Appellant depositing waste material onto farm land and laying hard surfaces and tracks – Council serving enforcement notices upon appellant requiring removal of waste material from site – Inspector dismissing appeals against notices – Whether inspector erred in finding hard surfaces were structures for accommodating livestock – Whether inspector should have considered varying enforcement notices and allowing part of waste material to remain on site – Part 6 Class A1(d) of Schedule 2 to Town and Country Planning (General Permitted Development) Order 1995 – Appeal allowed
The appellant, who owned and operated a farm, had, since 1992, deposited large quantities of waste material onto the land to make hard standings and tracks. The second respondents, Three Rivers District Council (the council), served two enforcement notices upon the appellant. The first alleged a material change of use of the land from agricultural use to agricultural use and the unauthorised importation and deposit of waste materials. The notice required the removal of all the waste material that had been deposited on the site. The second alleged the unauthorised carrying out of engineering or other operations, including the laying of hard surfaces and a track. It required the removal of the hard surfaces and track and all other materials stored upon the land.
The appellant appealed against both notices pursuant to section 174 of the Town and Country Planning Act 1990. In her decision letter, the inspector found, inter alia, that the two hard standings were used as a feeding area for sheep.
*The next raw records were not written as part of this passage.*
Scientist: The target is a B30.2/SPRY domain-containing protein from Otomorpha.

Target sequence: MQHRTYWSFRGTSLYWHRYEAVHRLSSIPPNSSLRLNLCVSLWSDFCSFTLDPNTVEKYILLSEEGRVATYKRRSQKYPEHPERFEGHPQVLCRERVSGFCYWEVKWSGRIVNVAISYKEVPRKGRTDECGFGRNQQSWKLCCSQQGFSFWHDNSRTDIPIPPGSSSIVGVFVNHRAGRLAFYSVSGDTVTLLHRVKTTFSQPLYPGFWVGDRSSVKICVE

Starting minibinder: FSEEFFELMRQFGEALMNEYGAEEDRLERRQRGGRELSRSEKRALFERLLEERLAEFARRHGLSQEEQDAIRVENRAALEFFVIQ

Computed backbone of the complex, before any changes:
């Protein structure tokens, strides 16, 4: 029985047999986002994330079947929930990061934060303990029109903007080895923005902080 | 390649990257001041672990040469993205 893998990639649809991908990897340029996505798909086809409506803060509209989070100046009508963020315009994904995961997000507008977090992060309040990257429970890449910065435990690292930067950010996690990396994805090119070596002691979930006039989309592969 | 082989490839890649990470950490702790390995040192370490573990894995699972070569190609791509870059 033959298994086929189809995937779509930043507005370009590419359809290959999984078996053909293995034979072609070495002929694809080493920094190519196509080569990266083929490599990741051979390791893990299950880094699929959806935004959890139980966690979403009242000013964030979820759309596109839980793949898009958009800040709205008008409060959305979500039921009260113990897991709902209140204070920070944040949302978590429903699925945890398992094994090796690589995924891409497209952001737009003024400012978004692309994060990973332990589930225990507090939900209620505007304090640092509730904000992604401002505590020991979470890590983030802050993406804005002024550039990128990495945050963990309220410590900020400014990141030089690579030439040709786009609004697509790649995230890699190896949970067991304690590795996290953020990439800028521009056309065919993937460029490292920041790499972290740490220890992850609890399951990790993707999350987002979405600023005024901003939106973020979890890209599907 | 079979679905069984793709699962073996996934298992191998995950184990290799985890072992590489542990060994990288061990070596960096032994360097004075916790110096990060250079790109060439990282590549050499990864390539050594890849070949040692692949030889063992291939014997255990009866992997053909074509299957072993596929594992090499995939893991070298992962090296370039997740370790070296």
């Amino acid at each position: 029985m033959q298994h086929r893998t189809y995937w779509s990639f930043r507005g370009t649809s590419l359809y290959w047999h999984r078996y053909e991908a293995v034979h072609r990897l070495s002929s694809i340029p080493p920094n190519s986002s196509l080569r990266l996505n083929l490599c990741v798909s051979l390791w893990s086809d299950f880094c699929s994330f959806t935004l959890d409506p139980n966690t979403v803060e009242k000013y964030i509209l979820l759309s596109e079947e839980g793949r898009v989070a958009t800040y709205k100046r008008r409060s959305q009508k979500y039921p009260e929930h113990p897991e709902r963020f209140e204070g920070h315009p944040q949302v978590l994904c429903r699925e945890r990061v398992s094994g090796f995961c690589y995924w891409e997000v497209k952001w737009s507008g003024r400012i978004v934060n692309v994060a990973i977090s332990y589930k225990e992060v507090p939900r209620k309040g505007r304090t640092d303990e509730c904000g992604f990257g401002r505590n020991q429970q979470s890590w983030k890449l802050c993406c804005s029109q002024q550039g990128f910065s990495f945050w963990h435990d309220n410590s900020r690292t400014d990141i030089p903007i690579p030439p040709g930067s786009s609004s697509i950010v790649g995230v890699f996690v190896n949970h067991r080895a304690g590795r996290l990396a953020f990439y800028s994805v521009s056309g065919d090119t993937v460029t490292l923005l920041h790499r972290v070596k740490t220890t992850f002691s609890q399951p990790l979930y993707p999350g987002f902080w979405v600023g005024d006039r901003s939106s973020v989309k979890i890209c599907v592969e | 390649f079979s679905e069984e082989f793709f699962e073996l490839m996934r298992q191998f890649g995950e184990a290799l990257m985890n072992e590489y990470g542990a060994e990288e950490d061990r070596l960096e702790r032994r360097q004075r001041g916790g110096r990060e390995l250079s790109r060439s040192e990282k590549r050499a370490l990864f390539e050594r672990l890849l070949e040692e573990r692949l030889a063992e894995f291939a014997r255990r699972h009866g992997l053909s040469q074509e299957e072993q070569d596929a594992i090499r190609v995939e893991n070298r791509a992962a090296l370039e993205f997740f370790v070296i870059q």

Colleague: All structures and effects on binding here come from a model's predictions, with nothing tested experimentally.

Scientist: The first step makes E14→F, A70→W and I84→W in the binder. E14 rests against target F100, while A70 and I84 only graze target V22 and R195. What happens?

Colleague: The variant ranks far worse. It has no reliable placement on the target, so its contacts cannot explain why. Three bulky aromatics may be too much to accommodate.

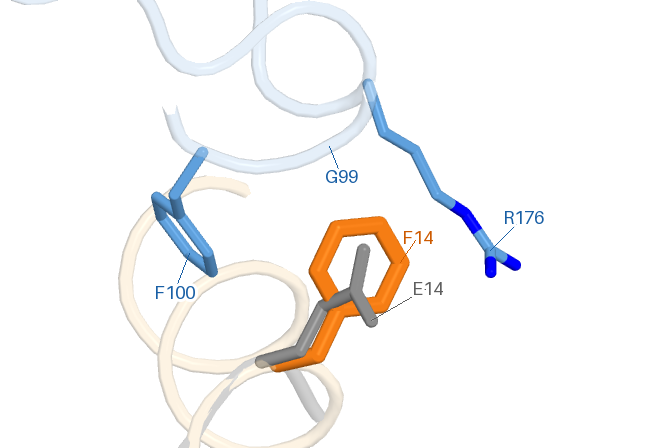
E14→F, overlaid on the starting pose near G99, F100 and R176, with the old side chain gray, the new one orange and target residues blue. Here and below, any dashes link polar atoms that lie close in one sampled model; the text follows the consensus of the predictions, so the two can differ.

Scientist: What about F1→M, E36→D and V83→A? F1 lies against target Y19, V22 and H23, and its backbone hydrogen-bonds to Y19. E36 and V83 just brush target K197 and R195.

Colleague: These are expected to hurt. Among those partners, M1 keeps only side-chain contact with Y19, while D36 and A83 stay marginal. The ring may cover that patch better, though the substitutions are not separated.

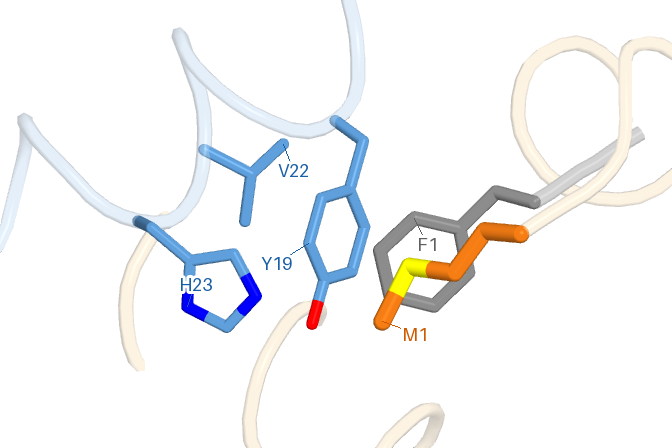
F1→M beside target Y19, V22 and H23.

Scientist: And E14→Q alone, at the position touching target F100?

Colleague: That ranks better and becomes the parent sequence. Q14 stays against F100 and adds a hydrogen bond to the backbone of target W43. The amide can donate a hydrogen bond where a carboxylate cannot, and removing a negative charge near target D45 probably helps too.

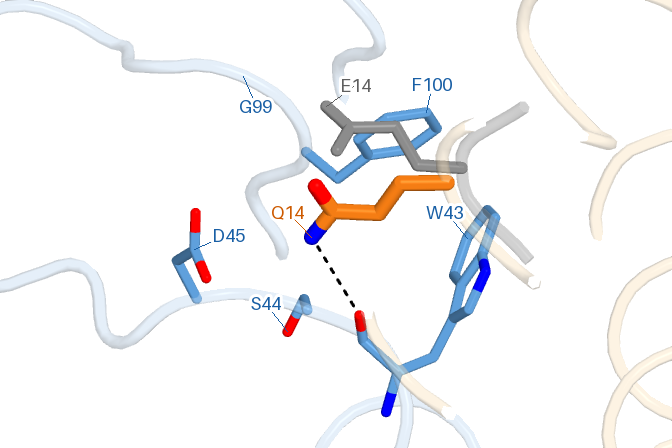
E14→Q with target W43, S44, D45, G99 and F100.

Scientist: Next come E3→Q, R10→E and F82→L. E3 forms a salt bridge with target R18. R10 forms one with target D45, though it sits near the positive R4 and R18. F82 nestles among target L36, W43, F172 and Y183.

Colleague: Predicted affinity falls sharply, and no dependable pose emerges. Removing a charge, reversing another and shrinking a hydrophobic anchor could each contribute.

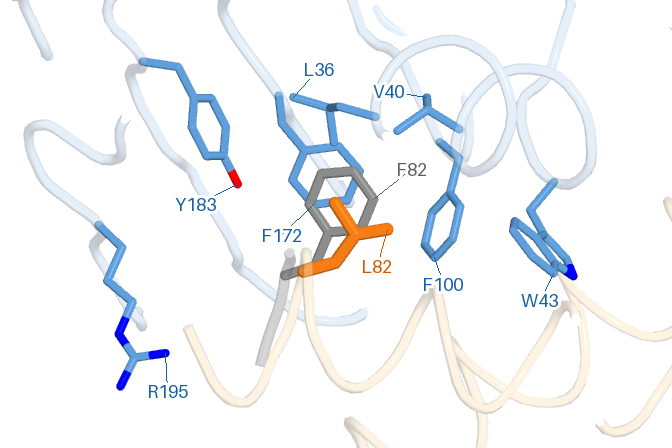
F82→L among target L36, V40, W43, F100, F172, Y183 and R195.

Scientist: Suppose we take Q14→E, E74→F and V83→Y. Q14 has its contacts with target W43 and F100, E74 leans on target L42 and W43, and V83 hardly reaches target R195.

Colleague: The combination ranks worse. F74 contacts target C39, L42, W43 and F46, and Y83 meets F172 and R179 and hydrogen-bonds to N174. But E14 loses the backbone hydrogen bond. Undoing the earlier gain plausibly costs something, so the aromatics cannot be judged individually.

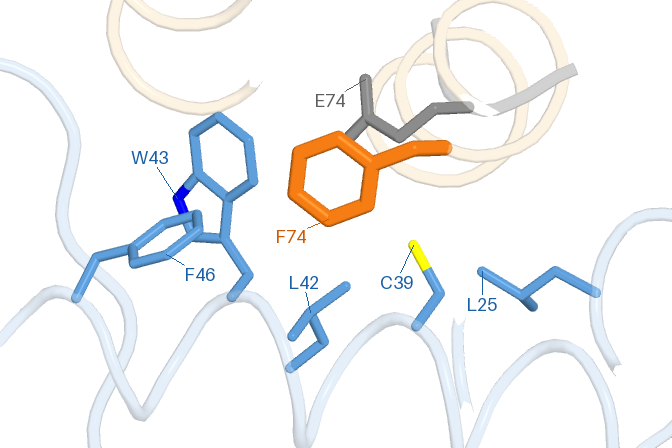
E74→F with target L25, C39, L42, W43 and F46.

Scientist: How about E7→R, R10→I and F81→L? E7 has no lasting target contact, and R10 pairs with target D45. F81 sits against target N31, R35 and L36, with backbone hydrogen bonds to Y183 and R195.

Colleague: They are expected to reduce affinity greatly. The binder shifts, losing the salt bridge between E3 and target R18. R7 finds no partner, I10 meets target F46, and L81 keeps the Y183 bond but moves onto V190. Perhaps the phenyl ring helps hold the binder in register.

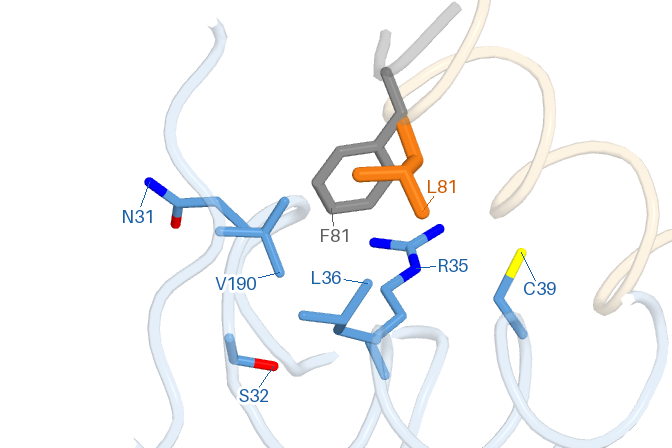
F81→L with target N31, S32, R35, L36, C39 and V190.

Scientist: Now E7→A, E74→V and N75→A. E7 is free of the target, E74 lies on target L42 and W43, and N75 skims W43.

She therefore concluded that they were not permitted development under the Town and Country Planning (General Permitted Development) Order 1995 (the GPDO), as they were structures “for accommodating livestock” within Part 6, Class A1(d) of Schedule 2 to the GPDO. The inspector dismissed both appeals.
The appellant appealed, pursuant to section 289 of the 1990 Act, upon the grounds, inter alia, that the inspector: (i) had erred in her interpretation of “accommodating” in Class A1(d); and (ii) should have varied the requirements of the enforcement notices so as to permit appropriate quantities of waste material, reasonably necessary for the purposes of agriculture, to remain on the site.
Held: The appeal was allowed.
1. “Accommodating” or “accommodation” commonly connoted some form of habitation. A surface upon which sheep periodically fed did not fall within that definition. Furthermore, the hard standings were used for other purposes, such as storage and loading. Therefore, the inspector misinterpreted that part of Class A1(d).
2. The inspector could, and should, have explored the possibility of requiring the appellant to remove only the offending material from the site. She had had the power to allow appropriate quantities of the waste material to remain, but had not specifically considered exercising that power. The decision to require the appellant to remove all the waste material from the site was irrational. It was recognised that some material was appropriate and necessary for the purpose of agriculture. The appellant would be permitted to bring part of the material back onto the site.
Mary Macpherson (instructed by Malcom C Brown, of Slough) appeared for the appellant; Michael Gibbon (instructed by the Treasury Solicitor) appeared for the first defendant; the second defendants did not appear and were not represented.